Directions for this task:
Leaving out only the pictures, write out all the entries exactly.

Stored entries
=====
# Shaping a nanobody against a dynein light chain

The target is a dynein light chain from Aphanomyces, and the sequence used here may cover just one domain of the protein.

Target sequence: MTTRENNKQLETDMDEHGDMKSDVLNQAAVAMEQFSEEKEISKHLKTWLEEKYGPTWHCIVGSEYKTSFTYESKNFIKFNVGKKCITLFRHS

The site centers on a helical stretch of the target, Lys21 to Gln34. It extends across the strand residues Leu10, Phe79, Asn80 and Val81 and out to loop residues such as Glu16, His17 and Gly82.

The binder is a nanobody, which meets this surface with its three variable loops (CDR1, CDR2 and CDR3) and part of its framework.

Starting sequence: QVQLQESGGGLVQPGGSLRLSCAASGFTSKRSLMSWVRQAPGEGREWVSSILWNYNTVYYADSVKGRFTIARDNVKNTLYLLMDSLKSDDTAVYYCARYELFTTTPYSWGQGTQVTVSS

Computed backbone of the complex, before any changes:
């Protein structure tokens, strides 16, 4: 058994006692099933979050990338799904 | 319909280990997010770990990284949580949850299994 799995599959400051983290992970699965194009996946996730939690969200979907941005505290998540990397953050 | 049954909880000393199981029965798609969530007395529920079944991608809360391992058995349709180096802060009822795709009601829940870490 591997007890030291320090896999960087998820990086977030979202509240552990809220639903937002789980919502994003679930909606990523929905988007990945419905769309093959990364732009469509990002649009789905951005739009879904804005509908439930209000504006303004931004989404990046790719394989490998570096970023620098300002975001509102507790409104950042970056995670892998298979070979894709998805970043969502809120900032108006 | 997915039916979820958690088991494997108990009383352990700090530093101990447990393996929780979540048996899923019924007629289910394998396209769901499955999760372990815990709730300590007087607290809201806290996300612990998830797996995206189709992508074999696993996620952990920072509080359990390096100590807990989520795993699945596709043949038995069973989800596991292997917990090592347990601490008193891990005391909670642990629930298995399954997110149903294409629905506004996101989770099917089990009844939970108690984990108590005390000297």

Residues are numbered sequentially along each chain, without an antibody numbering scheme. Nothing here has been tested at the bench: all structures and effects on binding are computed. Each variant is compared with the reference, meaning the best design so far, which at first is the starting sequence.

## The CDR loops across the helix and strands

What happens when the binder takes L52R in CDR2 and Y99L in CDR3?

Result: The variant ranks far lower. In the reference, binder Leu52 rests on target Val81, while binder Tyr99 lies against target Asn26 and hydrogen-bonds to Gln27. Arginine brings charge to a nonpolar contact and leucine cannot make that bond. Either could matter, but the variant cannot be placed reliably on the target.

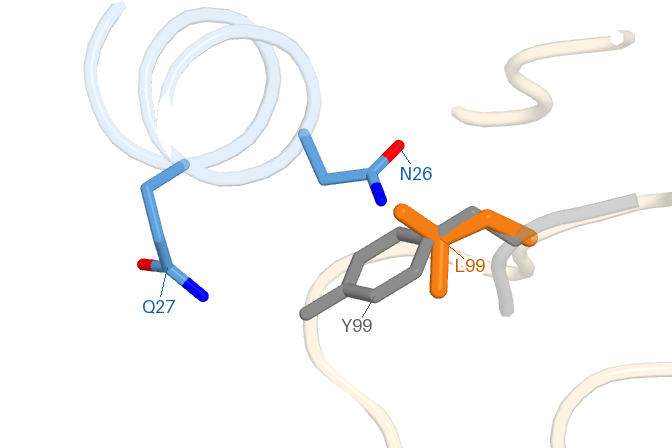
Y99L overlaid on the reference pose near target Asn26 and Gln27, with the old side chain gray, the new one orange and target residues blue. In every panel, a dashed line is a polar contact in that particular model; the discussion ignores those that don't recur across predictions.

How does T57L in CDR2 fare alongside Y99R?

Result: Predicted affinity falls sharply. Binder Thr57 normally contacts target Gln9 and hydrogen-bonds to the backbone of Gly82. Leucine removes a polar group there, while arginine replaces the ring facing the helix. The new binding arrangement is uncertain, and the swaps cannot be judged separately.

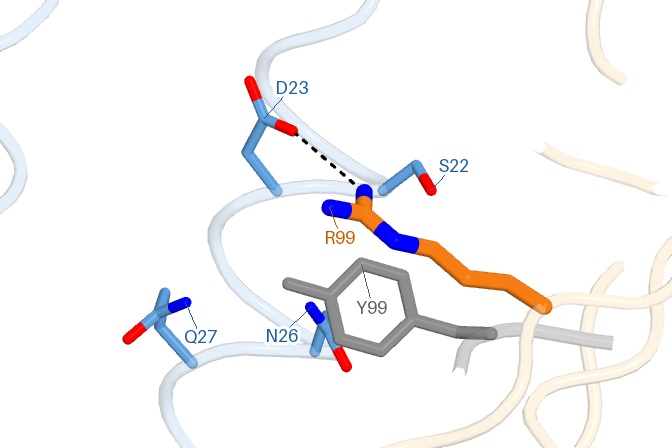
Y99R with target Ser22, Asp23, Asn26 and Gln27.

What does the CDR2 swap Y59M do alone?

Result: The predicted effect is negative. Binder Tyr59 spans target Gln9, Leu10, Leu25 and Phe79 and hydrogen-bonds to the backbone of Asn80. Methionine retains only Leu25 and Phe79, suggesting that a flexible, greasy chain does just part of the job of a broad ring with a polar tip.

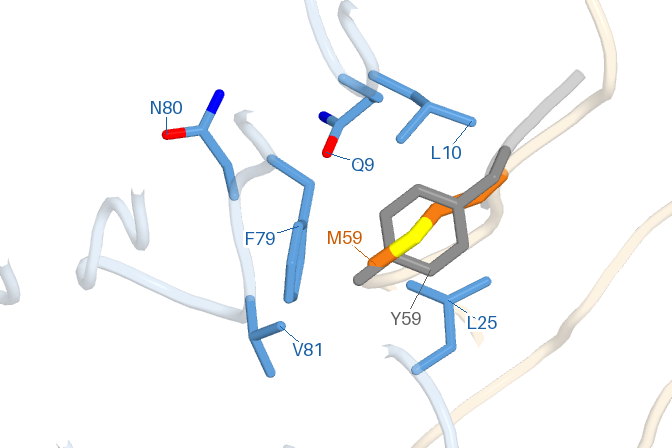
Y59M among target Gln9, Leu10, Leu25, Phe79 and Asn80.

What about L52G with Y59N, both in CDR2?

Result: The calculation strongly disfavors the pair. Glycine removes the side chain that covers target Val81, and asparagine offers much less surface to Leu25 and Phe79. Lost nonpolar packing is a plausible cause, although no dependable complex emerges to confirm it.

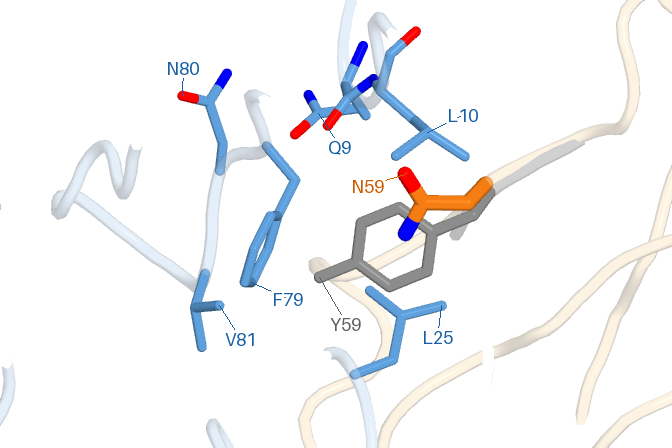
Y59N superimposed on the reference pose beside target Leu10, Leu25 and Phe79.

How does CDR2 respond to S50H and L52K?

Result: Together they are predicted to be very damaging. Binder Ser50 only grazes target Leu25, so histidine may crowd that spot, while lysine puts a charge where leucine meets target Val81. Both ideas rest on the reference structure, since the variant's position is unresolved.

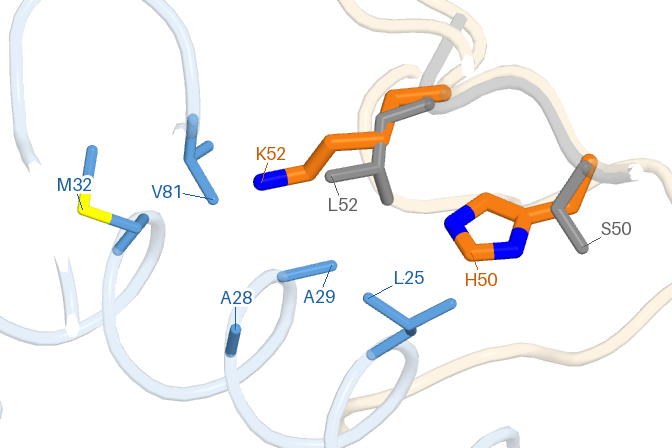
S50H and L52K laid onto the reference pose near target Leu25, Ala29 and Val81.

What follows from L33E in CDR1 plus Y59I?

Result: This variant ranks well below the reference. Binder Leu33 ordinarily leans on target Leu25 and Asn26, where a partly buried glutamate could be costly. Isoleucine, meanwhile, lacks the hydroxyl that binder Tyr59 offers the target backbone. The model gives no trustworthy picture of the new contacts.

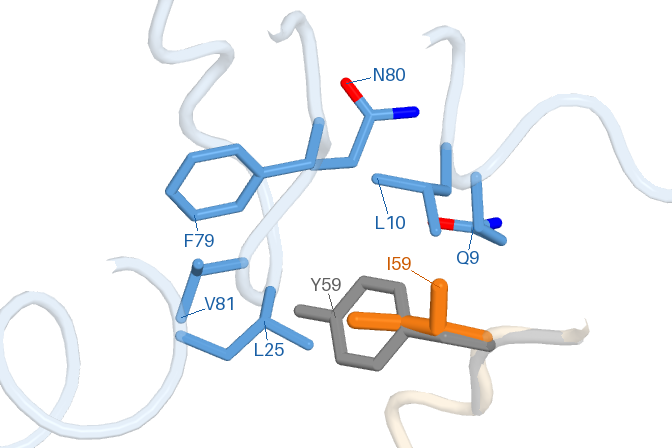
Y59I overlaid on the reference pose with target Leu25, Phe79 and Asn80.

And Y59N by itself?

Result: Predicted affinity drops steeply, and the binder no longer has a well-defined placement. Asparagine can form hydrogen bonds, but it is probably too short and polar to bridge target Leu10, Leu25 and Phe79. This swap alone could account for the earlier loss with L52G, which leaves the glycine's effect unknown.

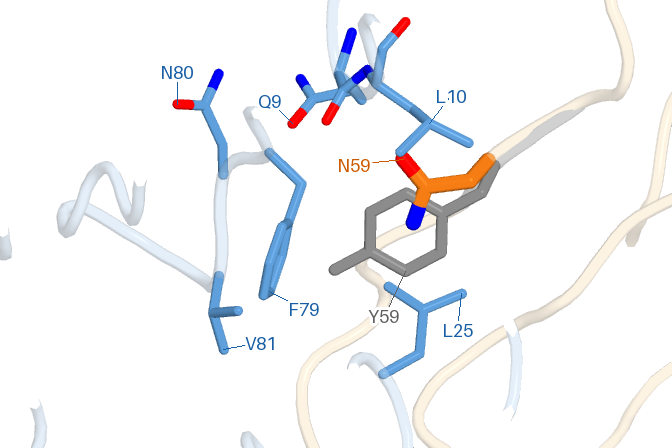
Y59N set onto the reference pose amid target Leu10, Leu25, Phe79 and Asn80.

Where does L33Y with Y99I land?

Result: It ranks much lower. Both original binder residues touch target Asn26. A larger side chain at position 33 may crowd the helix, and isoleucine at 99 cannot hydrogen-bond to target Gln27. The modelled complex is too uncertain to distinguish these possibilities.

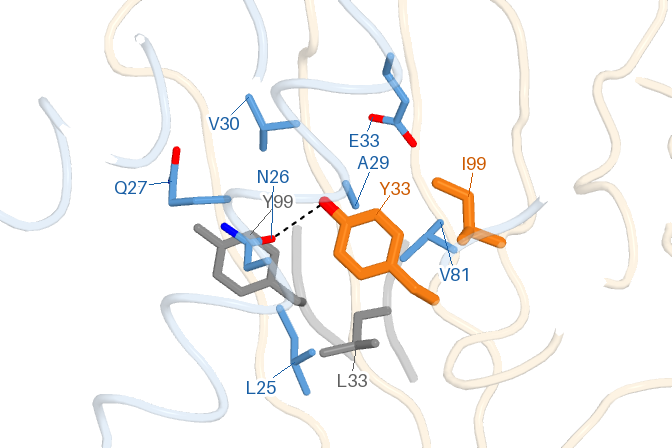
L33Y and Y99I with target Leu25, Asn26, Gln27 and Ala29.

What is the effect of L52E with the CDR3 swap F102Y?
=====
Output:
# Shaping a nanobody against a dynein light chain

The target is a dynein light chain from Aphanomyces, and the sequence used here may cover just one domain of the protein.

Target sequence: MTTRENNKQLETDMDEHGDMKSDVLNQAAVAMEQFSEEKEISKHLKTWLEEKYGPTWHCIVGSEYKTSFTYESKNFIKFNVGKKCITLFRHS

The site centers on a helical stretch of the target, Lys21 to Gln34. It extends across the strand residues Leu10, Phe79, Asn80 and Val81 and out to loop residues such as Glu16, His17 and Gly82.

The binder is a nanobody, which meets this surface with its three variable loops (CDR1, CDR2 and CDR3) and part of its framework.

Starting sequence: QVQLQESGGGLVQPGGSLRLSCAASGFTSKRSLMSWVRQAPGEGREWVSSILWNYNTVYYADSVKGRFTIARDNVKNTLYLLMDSLKSDDTAVYYCARYELFTTTPYSWGQGTQVTVSS

Computed backbone of the complex, before any changes:
């Protein structure tokens, strides 16, 4: 058994006692099933979050990338799904 | 319909280990997010770990990284949580949850299994 799995599959400051983290992970699965194009996946996730939690969200979907941005505290998540990397953050 | 049954909880000393199981029965798609969530007395529920079944991608809360391992058995349709180096802060009822795709009601829940870490 591997007890030291320090896999960087998820990086977030979202509240552990809220639903937002789980919502994003679930909606990523929905988007990945419905769309093959990364732009469509990002649009789905951005739009879904804005509908439930209000504006303004931004989404990046790719394989490998570096970023620098300002975001509102507790409104950042970056995670892998298979070979894709998805970043969502809120900032108006 | 997915039916979820958690088991494997108990009383352990700090530093101990447990393996929780979540048996899923019924007629289910394998396209769901499955999760372990815990709730300590007087607290809201806290996300612990998830797996995206189709992508074999696993996620952990920072509080359990390096100590807990989520795993699945596709043949038995069973989800596991292997917990090592347990601490008193891990005391909670642990629930298995399954997110149903294409629905506004996101989770099917089990009844939970108690984990108590005390000297």

Residues are numbered sequentially along each chain, without an antibody numbering scheme. Nothing here has been tested at the bench: all structures and effects on binding are computed. Each variant is compared with the reference, meaning the best design so far, which at first is the starting sequence.

## The CDR loops across the helix and strands

What happens when the binder takes L52R in CDR2 and Y99L in CDR3?

Result: The variant ranks far lower. In the reference, binder Leu52 rests on target Val81, while binder Tyr99 lies against target Asn26 and hydrogen-bonds to Gln27. Arginine brings charge to a nonpolar contact and leucine cannot make that bond. Either could matter, but the variant cannot be placed reliably on the target.

Y99L overlaid on the reference pose near target Asn26 and Gln27, with the old side chain gray, the new one orange and target residues blue. In every panel, a dashed line is a polar contact in that particular model; the discussion ignores those that don't recur across predictions.

How does T57L in CDR2 fare alongside Y99R?

Result: Predicted affinity falls sharply. Binder Thr57 normally contacts target Gln9 and hydrogen-bonds to the backbone of Gly82. Leucine removes a polar group there, while arginine replaces the ring facing the helix. The new binding arrangement is uncertain, and the swaps cannot be judged separately.

Y99R with target Ser22, Asp23, Asn26 and Gln27.

What does the CDR2 swap Y59M do alone?

Result: The predicted effect is negative. Binder Tyr59 spans target Gln9, Leu10, Leu25 and Phe79 and hydrogen-bonds to the backbone of Asn80. Methionine retains only Leu25 and Phe79, suggesting that a flexible, greasy chain does just part of the job of a broad ring with a polar tip.

Y59M among target Gln9, Leu10, Leu25, Phe79 and Asn80.

What about L52G with Y59N, both in CDR2?

Result: The calculation strongly disfavors the pair. Glycine removes the side chain that covers target Val81, and asparagine offers much less surface to Leu25 and Phe79. Lost nonpolar packing is a plausible cause, although no dependable complex emerges to confirm it.

Y59N superimposed on the reference pose beside target Leu10, Leu25 and Phe79.

How does CDR2 respond to S50H and L52K?

Result: Together they are predicted to be very damaging. Binder Ser50 only grazes target Leu25, so histidine may crowd that spot, while lysine puts a charge where leucine meets target Val81. Both ideas rest on the reference structure, since the variant's position is unresolved.

S50H and L52K laid onto the reference pose near target Leu25, Ala29 and Val81.

What follows from L33E in CDR1 plus Y59I?

Result: This variant ranks well below the reference. Binder Leu33 ordinarily leans on target Leu25 and Asn26, where a partly buried glutamate could be costly. Isoleucine, meanwhile, lacks the hydroxyl that binder Tyr59 offers the target backbone. The model gives no trustworthy picture of the new contacts.

Y59I overlaid on the reference pose with target Leu25, Phe79 and Asn80.

And Y59N by itself?

Result: Predicted affinity drops steeply, and the binder no longer has a well-defined placement. Asparagine can form hydrogen bonds, but it is probably too short and polar to bridge target Leu10, Leu25 and Phe79. This swap alone could account for the earlier loss with L52G, which leaves the glycine's effect unknown.

Y59N set onto the reference pose amid target Leu10, Leu25, Phe79 and Asn80.

Where does L33Y with Y99I land?

Result: It ranks much lower. Both original binder residues touch target Asn26. A larger side chain at position 33 may crowd the helix, and isoleucine at 99 cannot hydrogen-bond to target Gln27. The modelled complex is too uncertain to distinguish these possibilities.

L33Y and Y99I with target Leu25, Asn26, Gln27 and Ala29.

What is the effect of L52E with the CDR3 swap F102Y?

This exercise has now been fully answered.